UTAMU is an elaborate outfit with high ambitions of becoming the best ICT degree-awarding institution in East Africa. Apparently, the shrewd professor had been hatching the idea long before he threw in the towel at Makerere.

But now, here he is, a few weeks away from the first UTAMU graduation, throwing his hat into the ring for the presidency. Will he make it? Could Uganda have a President Venansius Baryamureba, come 2016? Hazarding a guess requires a very elaborate analysis of the current Ugandan political landscape, for which I do not have the head.
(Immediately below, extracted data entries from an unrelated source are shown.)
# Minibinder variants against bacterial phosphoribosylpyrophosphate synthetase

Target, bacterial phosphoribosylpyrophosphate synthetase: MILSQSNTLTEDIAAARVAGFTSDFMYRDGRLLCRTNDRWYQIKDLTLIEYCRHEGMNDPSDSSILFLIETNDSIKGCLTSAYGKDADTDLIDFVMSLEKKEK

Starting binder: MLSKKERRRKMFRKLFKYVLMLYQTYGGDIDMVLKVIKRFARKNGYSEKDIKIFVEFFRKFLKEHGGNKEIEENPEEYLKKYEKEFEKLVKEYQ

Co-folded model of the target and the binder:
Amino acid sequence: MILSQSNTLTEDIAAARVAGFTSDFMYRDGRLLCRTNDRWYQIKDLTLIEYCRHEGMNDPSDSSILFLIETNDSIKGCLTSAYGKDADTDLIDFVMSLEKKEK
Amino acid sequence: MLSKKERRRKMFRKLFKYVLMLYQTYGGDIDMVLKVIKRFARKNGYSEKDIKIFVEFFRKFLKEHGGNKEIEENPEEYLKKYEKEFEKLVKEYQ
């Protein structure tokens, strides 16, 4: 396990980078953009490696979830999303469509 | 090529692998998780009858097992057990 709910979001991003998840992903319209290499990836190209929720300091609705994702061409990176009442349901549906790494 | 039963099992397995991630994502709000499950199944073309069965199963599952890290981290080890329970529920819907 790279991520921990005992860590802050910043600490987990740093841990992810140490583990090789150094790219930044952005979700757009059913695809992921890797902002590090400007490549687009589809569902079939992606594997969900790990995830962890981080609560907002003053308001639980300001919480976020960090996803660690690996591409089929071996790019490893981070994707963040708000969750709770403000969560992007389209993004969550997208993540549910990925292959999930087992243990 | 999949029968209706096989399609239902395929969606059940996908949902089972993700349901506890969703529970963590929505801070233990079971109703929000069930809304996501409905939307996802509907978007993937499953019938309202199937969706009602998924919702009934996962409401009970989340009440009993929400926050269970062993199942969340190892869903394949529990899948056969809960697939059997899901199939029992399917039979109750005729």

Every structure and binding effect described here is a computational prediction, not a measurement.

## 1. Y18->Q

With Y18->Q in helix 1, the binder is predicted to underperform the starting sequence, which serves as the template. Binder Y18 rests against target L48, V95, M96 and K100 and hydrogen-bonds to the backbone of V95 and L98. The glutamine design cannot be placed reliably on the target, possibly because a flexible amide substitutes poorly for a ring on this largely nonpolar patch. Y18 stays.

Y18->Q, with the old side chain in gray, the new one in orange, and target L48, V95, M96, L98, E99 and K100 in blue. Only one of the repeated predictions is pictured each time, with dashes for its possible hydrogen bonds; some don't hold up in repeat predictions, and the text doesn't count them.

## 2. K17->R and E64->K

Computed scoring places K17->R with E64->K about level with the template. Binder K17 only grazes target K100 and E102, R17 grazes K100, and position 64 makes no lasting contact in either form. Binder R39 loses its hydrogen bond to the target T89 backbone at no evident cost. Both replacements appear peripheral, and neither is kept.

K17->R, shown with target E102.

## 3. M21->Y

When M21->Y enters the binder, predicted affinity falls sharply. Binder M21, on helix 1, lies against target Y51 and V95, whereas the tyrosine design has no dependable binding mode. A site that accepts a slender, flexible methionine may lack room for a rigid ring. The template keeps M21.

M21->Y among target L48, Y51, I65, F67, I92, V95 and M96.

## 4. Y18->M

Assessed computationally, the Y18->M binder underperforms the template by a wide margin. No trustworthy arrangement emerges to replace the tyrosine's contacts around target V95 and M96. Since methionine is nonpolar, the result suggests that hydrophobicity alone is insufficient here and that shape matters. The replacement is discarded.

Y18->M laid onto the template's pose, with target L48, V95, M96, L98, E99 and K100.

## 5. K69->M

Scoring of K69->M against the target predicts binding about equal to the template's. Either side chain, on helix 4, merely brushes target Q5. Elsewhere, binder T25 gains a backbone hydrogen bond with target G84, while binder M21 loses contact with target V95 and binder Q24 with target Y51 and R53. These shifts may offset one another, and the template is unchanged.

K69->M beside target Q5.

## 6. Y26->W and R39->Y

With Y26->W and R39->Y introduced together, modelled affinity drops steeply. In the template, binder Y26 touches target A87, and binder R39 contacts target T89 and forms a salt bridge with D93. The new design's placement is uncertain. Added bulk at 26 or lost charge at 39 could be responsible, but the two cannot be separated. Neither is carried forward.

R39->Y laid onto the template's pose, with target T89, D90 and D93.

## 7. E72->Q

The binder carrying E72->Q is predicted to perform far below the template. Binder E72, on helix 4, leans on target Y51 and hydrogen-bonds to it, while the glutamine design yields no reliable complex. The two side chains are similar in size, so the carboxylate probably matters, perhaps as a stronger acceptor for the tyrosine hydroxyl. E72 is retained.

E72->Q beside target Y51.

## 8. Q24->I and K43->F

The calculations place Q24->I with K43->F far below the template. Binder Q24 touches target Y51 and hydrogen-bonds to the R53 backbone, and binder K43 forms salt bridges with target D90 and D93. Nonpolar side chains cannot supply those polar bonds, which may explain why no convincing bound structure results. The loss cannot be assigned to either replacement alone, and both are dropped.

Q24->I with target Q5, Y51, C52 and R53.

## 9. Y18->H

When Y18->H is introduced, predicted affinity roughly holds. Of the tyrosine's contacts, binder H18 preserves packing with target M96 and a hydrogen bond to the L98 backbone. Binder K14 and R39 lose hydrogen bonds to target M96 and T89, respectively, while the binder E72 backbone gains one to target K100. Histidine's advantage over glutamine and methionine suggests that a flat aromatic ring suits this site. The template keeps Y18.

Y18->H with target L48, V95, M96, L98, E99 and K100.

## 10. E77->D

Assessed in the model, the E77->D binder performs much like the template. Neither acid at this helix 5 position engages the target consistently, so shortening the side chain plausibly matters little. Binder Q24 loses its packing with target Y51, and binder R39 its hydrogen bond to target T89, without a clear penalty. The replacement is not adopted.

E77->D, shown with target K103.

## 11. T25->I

But Barya’s bid is being taken more seriously than those of most others, including that of my clansman and namesake, Prof Gilbert Bukenya, a former vice-president. To most observers, the significance of Baryamureba’s candidacy lies in its implication that, maybe, a new and younger generation is ready and willing to relieve my agemates of their heavy leadership burdens and assign them appropriate advisory roles.
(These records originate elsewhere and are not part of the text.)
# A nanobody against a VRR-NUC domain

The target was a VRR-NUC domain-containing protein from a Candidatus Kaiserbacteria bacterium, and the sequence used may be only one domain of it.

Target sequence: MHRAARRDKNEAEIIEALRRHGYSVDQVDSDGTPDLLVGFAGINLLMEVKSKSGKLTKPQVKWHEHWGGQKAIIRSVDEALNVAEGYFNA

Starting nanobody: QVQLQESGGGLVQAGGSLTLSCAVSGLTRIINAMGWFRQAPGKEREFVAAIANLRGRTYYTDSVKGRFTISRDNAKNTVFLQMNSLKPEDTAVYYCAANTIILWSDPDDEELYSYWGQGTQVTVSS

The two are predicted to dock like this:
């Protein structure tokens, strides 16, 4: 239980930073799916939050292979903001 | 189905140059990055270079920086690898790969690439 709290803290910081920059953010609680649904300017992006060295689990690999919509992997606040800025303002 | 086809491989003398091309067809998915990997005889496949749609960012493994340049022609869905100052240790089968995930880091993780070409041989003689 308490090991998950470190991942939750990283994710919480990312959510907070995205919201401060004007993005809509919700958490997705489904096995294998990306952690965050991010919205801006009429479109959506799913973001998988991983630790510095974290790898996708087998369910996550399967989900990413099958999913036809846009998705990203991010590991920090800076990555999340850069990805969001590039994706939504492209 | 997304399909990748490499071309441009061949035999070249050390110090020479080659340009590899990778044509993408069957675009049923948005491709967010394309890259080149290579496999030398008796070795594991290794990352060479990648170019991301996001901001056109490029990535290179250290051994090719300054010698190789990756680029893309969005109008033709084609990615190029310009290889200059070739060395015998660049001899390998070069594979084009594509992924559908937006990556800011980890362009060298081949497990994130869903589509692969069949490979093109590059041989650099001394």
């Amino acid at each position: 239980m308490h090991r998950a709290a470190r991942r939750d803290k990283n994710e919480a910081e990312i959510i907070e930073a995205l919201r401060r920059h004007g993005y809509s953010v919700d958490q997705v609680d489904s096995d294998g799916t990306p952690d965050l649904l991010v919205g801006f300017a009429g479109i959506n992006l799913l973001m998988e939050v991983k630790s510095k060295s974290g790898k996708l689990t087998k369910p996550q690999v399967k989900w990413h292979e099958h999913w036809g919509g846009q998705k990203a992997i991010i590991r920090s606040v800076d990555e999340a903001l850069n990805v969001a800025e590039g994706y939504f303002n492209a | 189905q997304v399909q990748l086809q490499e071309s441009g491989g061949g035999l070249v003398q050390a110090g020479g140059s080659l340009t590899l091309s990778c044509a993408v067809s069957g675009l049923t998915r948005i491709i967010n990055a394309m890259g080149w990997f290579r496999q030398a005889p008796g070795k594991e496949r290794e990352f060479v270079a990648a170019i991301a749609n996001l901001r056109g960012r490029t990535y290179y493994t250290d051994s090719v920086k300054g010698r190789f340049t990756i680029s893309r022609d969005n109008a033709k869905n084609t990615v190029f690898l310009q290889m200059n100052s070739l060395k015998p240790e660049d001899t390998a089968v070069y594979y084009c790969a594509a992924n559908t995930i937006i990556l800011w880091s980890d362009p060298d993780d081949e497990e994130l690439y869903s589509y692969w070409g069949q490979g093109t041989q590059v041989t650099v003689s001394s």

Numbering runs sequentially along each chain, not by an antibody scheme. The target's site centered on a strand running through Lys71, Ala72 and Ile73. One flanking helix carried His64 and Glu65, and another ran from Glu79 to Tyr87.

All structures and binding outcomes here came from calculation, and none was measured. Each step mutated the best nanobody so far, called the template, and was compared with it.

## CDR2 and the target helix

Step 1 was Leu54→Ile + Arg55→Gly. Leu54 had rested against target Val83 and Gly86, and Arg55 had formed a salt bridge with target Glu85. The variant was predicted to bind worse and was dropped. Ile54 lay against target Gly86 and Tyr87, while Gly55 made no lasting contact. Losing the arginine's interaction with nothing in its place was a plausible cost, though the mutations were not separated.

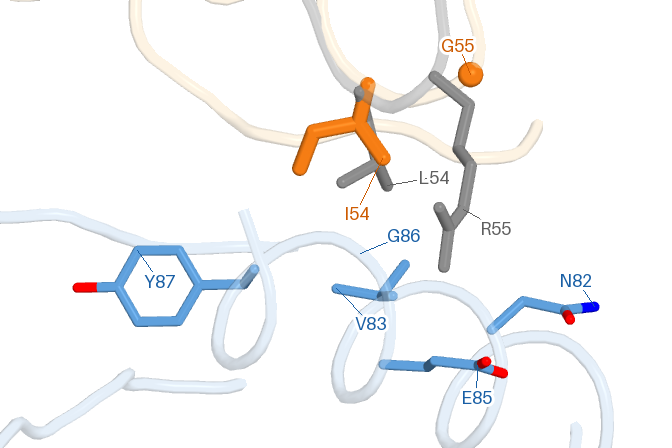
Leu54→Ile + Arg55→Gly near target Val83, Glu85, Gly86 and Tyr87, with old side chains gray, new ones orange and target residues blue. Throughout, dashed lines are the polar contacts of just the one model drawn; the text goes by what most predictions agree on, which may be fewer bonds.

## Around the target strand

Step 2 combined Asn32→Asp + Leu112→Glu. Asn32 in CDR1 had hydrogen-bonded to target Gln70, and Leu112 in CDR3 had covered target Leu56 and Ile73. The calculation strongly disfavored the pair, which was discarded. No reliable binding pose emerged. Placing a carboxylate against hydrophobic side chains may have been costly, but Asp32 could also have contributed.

My problem, however, is that I have not yet made my visit to UTAMU. I delayed because I was trying to prepare a short presentation for the professor, regarding communication.

One of my pet ideas, as you probably know, is that competent communication should be an integral part of every teaching and training programme at every level of our education, including university and professional formation.      
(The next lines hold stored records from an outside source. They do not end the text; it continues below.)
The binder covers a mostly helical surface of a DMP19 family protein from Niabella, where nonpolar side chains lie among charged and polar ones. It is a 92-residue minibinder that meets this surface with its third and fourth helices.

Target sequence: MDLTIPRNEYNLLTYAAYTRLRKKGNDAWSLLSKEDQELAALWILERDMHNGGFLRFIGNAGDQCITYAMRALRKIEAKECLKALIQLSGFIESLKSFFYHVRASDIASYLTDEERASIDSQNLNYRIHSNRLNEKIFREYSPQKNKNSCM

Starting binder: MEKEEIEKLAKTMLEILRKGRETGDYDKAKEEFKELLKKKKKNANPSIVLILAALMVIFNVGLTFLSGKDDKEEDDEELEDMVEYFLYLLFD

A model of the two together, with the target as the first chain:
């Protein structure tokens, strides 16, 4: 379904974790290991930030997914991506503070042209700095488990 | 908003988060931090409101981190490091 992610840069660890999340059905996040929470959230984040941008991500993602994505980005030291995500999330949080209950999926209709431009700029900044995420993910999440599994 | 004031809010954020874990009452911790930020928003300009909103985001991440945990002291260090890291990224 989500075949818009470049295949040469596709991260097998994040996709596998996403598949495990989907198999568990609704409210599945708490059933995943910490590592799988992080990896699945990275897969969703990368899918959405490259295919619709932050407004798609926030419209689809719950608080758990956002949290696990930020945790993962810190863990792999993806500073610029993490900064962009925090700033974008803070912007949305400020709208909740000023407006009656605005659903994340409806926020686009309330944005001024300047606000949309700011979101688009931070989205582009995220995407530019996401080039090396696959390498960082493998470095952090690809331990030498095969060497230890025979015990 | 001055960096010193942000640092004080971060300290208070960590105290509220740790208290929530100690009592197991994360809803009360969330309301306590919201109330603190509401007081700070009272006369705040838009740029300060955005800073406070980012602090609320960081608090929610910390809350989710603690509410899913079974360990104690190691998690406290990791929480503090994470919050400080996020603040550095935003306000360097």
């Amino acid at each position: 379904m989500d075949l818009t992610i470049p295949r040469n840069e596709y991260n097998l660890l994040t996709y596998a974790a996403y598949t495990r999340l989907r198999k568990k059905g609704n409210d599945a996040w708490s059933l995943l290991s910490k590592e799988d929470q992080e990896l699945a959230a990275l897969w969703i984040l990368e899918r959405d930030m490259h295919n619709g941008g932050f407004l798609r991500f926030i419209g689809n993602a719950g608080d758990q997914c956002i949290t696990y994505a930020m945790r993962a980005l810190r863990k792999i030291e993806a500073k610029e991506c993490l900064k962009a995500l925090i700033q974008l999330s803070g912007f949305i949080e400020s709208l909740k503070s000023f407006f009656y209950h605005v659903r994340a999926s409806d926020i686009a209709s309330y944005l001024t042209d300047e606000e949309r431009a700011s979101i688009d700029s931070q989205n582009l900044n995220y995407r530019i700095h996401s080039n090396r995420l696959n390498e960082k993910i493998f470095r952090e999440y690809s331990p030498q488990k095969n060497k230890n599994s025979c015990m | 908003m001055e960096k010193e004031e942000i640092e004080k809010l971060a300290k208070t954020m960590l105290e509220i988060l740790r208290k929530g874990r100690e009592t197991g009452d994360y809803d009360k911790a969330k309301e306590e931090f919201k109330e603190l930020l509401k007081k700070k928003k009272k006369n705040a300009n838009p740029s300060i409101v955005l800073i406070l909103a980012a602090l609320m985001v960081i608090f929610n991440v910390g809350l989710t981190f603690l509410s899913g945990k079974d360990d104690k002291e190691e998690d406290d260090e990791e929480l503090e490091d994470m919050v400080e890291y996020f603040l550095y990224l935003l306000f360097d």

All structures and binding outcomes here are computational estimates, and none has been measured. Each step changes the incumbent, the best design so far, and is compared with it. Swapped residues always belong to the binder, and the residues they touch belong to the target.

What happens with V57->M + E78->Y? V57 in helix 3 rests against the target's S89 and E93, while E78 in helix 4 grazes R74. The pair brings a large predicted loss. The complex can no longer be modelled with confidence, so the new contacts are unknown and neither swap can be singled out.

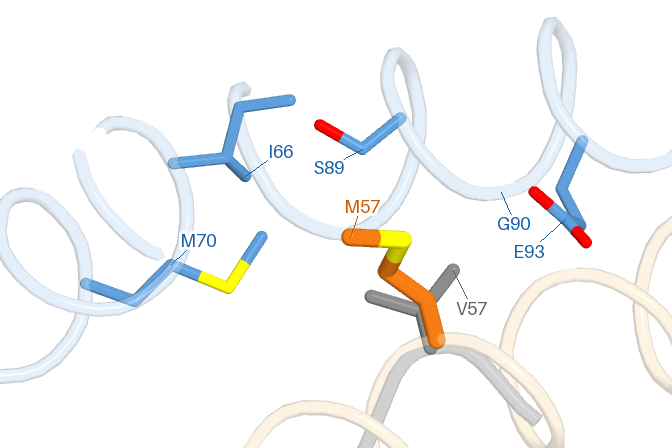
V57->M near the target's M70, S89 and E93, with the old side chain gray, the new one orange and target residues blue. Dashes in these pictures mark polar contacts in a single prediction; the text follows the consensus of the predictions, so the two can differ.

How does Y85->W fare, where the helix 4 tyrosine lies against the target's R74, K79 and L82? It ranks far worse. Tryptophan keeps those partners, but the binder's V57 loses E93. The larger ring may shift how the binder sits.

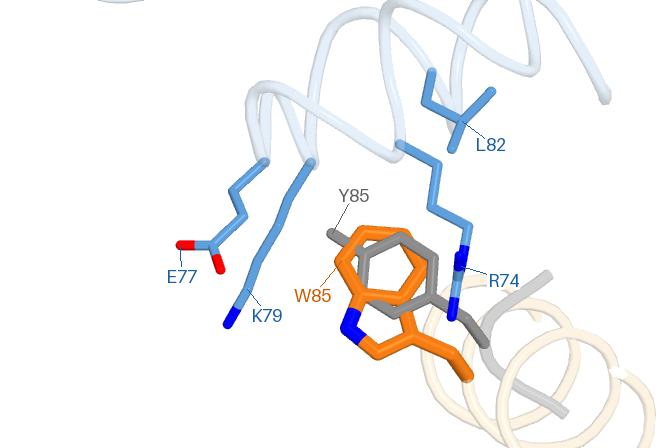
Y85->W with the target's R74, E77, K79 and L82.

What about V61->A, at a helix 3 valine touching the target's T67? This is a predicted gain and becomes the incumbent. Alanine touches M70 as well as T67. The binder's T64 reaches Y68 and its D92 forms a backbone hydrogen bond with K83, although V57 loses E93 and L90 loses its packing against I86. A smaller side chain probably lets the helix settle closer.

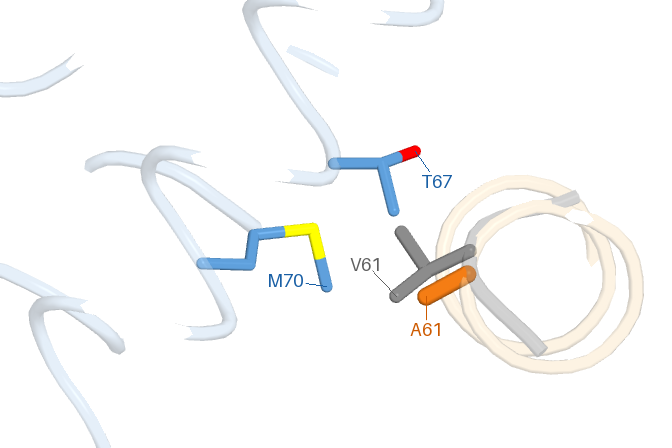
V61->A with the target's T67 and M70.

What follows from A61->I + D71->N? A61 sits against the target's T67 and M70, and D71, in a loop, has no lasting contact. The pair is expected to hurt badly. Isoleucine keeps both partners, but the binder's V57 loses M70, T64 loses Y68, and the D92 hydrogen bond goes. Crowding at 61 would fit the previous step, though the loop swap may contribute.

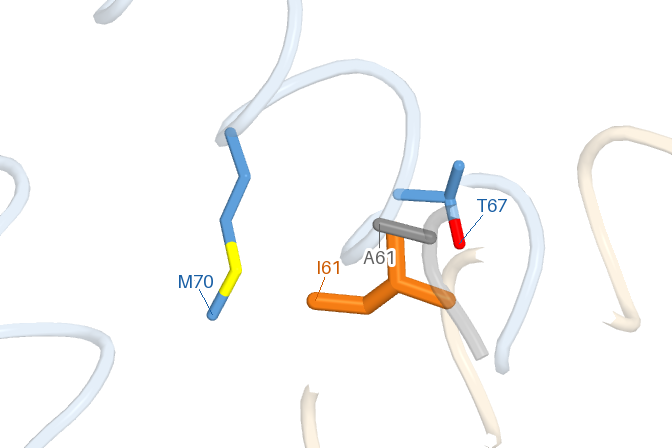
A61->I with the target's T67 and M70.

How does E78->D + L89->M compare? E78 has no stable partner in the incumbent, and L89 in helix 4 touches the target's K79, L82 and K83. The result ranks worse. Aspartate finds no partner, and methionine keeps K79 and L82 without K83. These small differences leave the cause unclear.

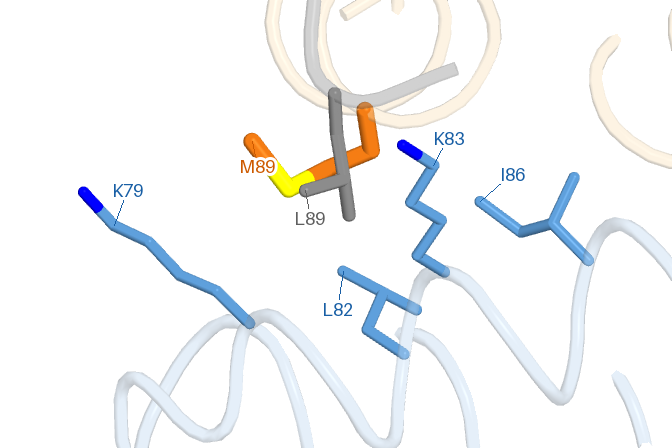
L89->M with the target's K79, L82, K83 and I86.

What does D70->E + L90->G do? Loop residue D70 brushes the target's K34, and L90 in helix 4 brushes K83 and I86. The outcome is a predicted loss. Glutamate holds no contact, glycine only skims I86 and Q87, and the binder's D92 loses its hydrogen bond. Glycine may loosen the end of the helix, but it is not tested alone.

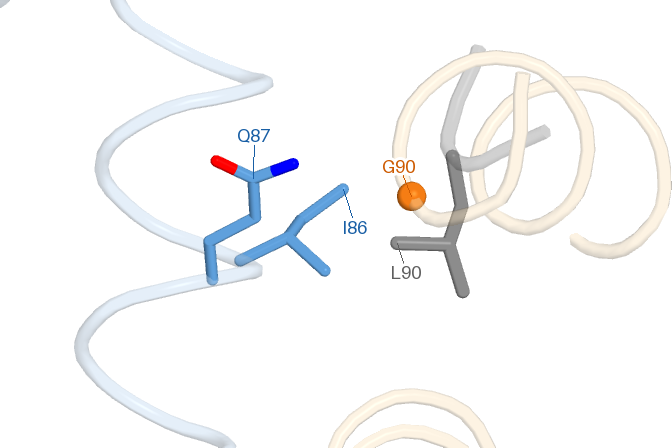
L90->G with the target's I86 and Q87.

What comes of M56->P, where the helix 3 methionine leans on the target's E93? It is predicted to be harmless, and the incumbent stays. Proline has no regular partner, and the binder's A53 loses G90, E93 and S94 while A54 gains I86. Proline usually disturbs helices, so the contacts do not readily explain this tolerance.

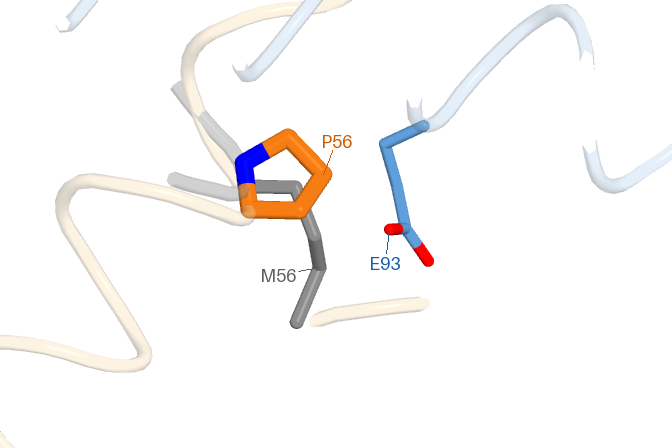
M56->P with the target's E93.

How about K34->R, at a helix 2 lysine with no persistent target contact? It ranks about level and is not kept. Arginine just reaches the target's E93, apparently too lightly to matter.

I am speaking here of the basic ability to convey and receive messages efficiently. The main foundation of this ability is competent and confident listening, speech, writing and reading: language, in other words.

A language scholar and teacher once said that the generations of the latter 20th century were told a pathetic lie. This was that one did not have to be taught one’s mother tongue.

In East Africa, we seem to be perpetrating and perpetuating another lie. This is the assumption that the formal learning of language ends and is complete at secondary school.

Language is used at different levels, and a person’s level of language use should correspond to that person’s level of educational and professional sophistication. It is a folly to assume that secondary school language competence is sufficient for a lawyer, an accountant, a doctor or professional preacher.

In Kenya recently, we heard of magistrates being relieved of their duties because they could not write an articulate judgment. In Uganda’s public universities, it is becoming a requirement for applicants for undergraduate courses in subjects like law and medicine to sit and pass an aptitude test. These tests do not measure legal or medical knowledge but communication skills.

As a language teacher, I know that the greatest impediment for graduate students, even those in the literary and linguistic fields, is self-expression.

It leaves you wondering what happens in other fields! These are some of the observations I would like to share with Prof Baryamureba and his fellow educational luminaries, with the suggestion that every course taught at university should have a formal language improvement component.

If Barya is receptive to my promptings, maybe I will volunteer some further advice to him. I may intimate to him that, despite the “sweetness” of that top chair, revealed by one of its previous occupants, Godfrey Binaisa, nothing is likely to beat the flavour at UTAMU. 

 

Prof Bukenya is among the leading scholars in English and literature in East Africa.